Harold Cassels

Personal information
- Born: 4 November 1898 Langzhong, China
- Died: 23 January 1975 (aged 76) Taunton, England

Sport
- Sport: Field hockey
- Position: Centre-half
- –: Cambridge Univ / - / -

National team
- Years: Team / Caps / Goals
- –: England /  / -
- –: GB /  / -

Medal record
Men's field hockey
| Gold medal – first place | 1920 Antwerp | Team competition |

= Harold Cassels =

British field hockey player

Harold Kennedy Cassels (4 November 1898 – 23 January 1975) was a British field hockey player who competed in the 1920 Summer Olympics.

== Biography ==
Cassels was born in Langzhong, Sichuan, western China, the son of a missionary and the first Bishop of West China, William Cassels. He was educated at St Lawrence College, Ramsgate where he played various sports, becoming captain of the football and hockey teams and vice-captain of cricket.
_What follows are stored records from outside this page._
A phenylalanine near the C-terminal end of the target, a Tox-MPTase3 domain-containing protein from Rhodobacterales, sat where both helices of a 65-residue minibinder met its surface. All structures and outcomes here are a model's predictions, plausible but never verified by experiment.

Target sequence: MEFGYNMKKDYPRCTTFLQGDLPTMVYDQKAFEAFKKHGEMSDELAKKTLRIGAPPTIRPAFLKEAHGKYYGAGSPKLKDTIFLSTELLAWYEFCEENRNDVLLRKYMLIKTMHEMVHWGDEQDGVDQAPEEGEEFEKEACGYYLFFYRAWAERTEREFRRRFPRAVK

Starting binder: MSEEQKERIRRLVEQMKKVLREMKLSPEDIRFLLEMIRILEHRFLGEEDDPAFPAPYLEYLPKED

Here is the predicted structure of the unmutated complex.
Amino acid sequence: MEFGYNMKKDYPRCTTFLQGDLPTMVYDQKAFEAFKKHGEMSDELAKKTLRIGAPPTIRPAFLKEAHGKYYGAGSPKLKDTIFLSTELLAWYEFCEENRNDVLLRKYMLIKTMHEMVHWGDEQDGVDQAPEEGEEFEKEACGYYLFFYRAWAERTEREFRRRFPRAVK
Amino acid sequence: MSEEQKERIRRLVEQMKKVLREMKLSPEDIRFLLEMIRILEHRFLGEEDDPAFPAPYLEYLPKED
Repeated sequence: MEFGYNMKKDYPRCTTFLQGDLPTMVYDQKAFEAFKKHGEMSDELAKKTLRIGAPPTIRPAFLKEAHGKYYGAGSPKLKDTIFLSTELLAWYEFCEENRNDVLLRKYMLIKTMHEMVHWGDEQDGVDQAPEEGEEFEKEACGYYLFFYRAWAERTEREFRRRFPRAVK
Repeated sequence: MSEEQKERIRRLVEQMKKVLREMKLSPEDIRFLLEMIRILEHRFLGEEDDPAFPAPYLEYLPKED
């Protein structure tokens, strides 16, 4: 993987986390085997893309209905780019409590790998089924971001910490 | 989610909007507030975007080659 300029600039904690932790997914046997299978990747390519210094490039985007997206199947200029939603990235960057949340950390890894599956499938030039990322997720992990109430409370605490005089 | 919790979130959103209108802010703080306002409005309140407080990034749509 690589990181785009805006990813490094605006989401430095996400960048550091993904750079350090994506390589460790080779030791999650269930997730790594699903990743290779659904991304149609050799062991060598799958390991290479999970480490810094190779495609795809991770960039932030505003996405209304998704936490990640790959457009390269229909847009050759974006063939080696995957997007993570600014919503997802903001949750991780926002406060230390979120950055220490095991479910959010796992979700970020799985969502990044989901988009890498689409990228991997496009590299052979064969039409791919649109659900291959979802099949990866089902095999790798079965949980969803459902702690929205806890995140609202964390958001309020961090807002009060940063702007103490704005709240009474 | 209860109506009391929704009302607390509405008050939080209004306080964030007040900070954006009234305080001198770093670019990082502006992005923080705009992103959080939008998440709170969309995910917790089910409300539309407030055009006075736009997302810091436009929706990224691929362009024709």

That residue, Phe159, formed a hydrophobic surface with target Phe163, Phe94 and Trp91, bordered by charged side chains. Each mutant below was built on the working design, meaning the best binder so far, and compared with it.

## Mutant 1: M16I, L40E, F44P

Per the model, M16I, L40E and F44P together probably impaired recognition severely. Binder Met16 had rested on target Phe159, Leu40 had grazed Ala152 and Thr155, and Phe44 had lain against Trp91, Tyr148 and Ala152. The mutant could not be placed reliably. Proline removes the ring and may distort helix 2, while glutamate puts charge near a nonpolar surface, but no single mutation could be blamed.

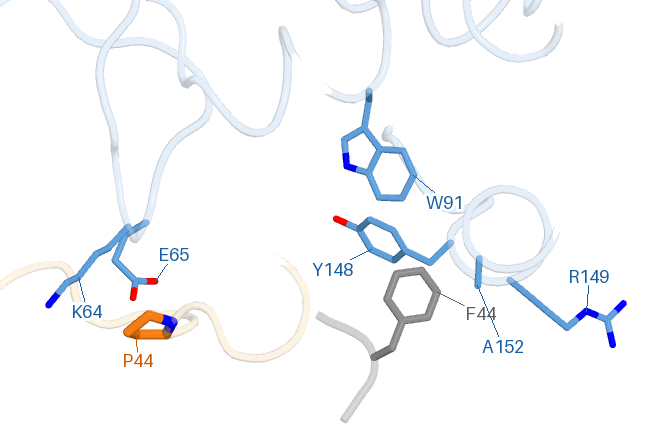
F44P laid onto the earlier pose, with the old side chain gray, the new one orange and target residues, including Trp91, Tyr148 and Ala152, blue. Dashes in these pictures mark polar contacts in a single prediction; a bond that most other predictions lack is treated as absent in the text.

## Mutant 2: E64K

After leaving school, he joined the Royal Flying Corps and served during World War I, where he was mentioned in despatches before becoming a prisoner of war. After the war he studied at Queens' College, Cambridge and earned his blue in 1920 and 1921.

At the 1920 Olympic Games in Antwerp, he represented Great Britain at the hockey tournament.

After playing, he became a senior master at the Cathedral School in Shanghai, and later spent a spell in Australia in 1940. After World War II, he returned to England in 1946 and later became a house master at Millfield School.